'We are not making it up as we go along' First Minister defends announcements on lockdown easing in Wales

  • Watch the interview with First Minister Mark Drakeford

Mark Drakeford has denied the government are "making it up as they go along" when questioned about why it was not reducing its alert levels further due to low cases of the virus in Wales

It comes as 'stay local' restrictions will be lifted this weekend allowing people to travel further within Wales.

It will be replaced by an interim 'all-Wales travel area' for at least two weeks, which bans non-essential travel in or out of Wales.

The changes mean Wales moves out of alert level four and into level three. Ministers will consider further alert level three measures in the next review of the regulations.

He admitted the positivity rate is less than 50 in 100,00 in Wales and the case rates in over 60s remain low.

Mr Drakeford told ITV News, "I can assure anybody we are not making it up as we go along. Every single day we look at all the data that we have on a daily basis. We weigh that against the risk we know is there.

"The rising tide of coronavirus on the continent of Europe with large numbers of Brazilian and South African cases being discovered there. Today's package is considerable - there is a further lifting of restrictions planned for 12 April and then we will carefully look to see if it is possible to go beyond that."

He said hospital capacity is being managed effectively and doesn't see pressure increasing dramatically. "I don't think we can rule out an increase", though he warned. "Numbers in the under 25s have been rising recently. The picture is good on the whole with some concerning aspects."

Self-contained accommodation will be allowed to reopen.

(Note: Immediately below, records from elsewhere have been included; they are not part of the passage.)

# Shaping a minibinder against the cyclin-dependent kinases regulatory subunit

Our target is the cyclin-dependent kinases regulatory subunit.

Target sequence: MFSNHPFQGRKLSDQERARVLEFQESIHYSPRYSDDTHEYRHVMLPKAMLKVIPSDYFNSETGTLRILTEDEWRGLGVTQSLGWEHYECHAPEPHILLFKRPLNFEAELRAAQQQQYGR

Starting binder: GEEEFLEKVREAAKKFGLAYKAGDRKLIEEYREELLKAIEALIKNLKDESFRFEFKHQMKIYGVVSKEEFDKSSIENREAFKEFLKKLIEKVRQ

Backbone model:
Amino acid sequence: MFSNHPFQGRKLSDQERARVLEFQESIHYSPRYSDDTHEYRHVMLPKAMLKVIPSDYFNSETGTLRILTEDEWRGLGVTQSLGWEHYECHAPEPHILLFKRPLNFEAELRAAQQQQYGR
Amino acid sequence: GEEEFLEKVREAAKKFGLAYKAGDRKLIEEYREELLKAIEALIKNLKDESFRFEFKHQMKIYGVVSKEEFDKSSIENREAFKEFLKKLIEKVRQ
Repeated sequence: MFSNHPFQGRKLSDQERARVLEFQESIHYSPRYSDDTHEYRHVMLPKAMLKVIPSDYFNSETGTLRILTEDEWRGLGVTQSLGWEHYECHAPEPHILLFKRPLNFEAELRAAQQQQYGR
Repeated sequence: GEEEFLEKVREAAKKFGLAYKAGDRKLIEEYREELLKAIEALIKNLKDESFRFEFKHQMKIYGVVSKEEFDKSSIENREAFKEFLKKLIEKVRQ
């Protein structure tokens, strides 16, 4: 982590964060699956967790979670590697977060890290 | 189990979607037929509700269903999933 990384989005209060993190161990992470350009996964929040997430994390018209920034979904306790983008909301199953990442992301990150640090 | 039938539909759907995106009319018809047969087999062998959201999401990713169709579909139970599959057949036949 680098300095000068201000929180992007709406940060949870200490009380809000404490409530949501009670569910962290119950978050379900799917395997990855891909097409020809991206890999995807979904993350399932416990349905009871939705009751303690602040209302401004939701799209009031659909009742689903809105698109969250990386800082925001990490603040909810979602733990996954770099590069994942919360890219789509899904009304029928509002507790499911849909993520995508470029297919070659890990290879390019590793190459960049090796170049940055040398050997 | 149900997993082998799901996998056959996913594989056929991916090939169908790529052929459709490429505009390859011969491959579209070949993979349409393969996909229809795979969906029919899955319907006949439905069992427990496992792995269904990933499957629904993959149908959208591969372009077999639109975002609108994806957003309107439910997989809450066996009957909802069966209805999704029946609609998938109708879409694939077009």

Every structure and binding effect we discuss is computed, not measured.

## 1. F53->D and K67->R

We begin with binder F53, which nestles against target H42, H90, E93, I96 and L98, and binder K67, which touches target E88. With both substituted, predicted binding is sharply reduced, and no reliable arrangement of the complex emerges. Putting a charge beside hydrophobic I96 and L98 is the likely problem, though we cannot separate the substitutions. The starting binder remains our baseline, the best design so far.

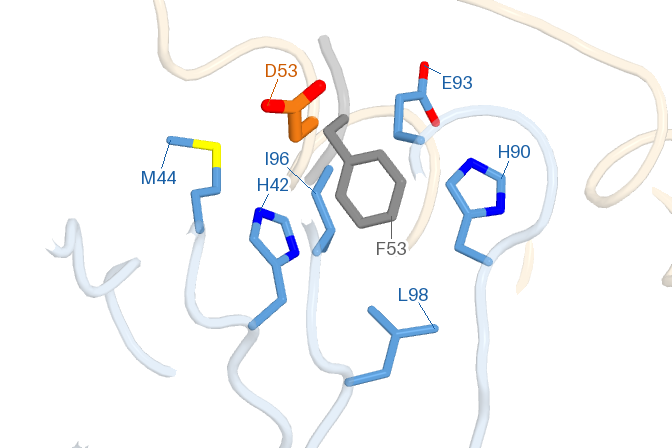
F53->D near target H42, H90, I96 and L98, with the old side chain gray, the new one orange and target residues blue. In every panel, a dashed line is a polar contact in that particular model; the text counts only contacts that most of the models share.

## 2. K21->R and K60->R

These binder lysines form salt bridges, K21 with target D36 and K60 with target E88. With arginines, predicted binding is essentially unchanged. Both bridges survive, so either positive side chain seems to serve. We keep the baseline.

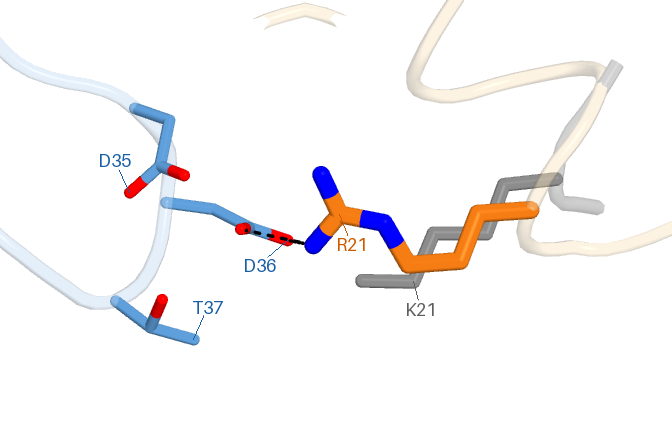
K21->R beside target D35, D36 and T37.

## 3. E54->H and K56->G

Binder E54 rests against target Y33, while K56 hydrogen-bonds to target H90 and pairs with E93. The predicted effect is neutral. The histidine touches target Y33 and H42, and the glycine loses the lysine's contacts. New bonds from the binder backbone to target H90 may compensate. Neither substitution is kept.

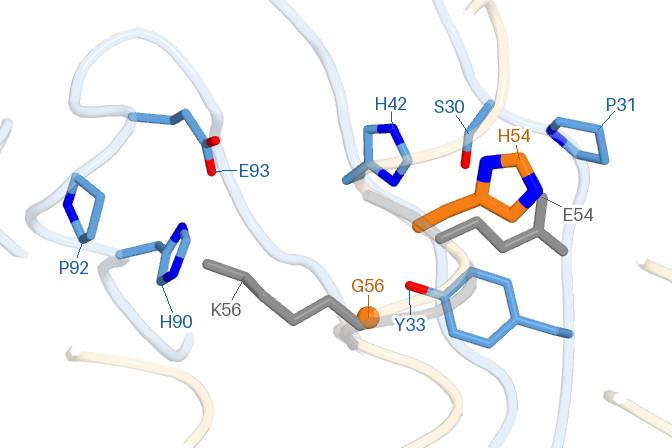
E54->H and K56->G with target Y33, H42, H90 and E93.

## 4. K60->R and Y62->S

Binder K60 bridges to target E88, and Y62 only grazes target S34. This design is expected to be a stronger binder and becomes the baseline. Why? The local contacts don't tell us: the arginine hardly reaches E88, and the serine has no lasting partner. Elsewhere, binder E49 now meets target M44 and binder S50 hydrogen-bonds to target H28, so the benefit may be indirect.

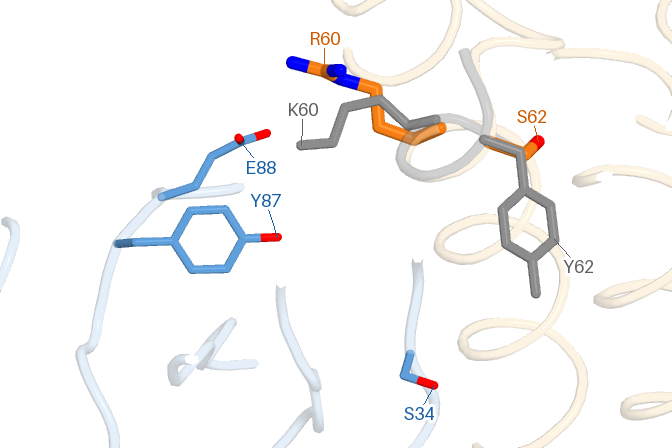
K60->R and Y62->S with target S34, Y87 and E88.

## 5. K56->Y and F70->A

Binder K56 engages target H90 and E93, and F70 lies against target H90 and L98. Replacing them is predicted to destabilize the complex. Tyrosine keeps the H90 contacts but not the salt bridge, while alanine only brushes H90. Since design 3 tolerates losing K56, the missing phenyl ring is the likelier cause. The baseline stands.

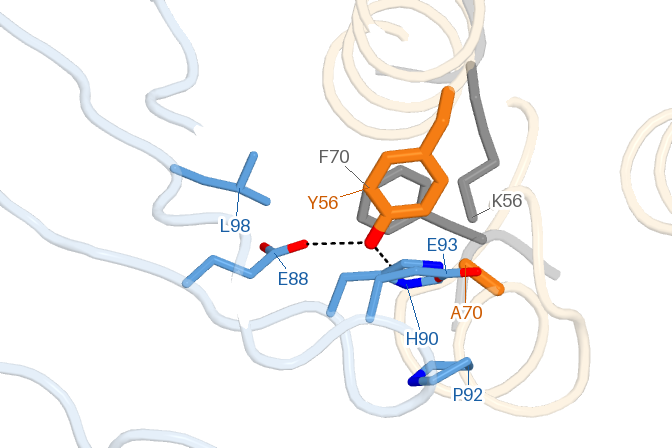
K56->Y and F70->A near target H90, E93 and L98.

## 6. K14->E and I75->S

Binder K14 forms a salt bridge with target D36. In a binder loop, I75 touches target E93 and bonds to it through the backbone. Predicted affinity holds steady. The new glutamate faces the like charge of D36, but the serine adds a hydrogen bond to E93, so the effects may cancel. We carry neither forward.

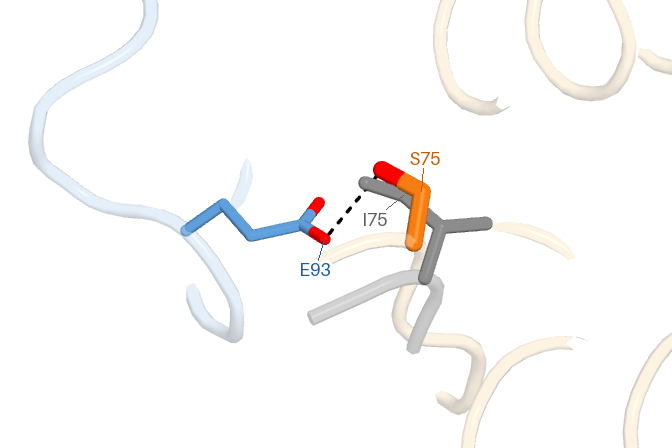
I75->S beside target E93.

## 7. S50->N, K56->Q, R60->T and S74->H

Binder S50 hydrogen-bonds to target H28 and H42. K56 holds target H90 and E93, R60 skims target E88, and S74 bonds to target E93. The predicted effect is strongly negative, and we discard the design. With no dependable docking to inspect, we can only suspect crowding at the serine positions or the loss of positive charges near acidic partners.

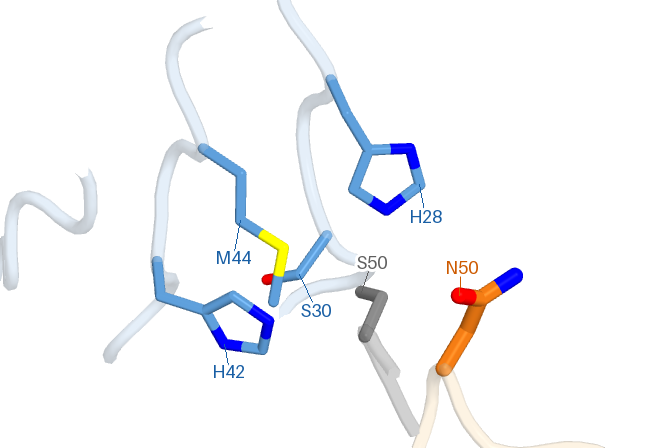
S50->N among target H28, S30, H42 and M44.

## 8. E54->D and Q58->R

Credit: PA

From Saturday, self-contained holiday accommodation providers will also be allowed to reopen their doors in time for the Easter break.

The rules will also allow up to six people from two different households to meet and exercise outdoors.

The Welsh Government said accommodation is deemed to be self-contained when it "does not require guests to share washing facilities, toilets or kitchens", such as caravans.

Self-contained accommodation also extends to cover B&Bs and hostels which have en-suite facilities and room service meals.

One campsite owner welcomed the reopening of of their business in Caernarfon, but said most of their trade comes from tourists traveling across the border from England.

Catherine Hummel, owner of Riverside Camping, said: '' Usually easter is very busy but 90% of our customers are from England so it's going to be quieter.

''We're going to miss our English customers because they are the bulk of our trade but we'll take what we can at the moment really.

''We also understand that a phased response is very important at the moment, tourism is so key in north Wales so we have to have our local community on board.''

Credit: PA

The leader of Plaid Cymru questioned Welsh Government's approach to easing the rules on tourism, claiming that many will not open if they are not allowed to take guests from England.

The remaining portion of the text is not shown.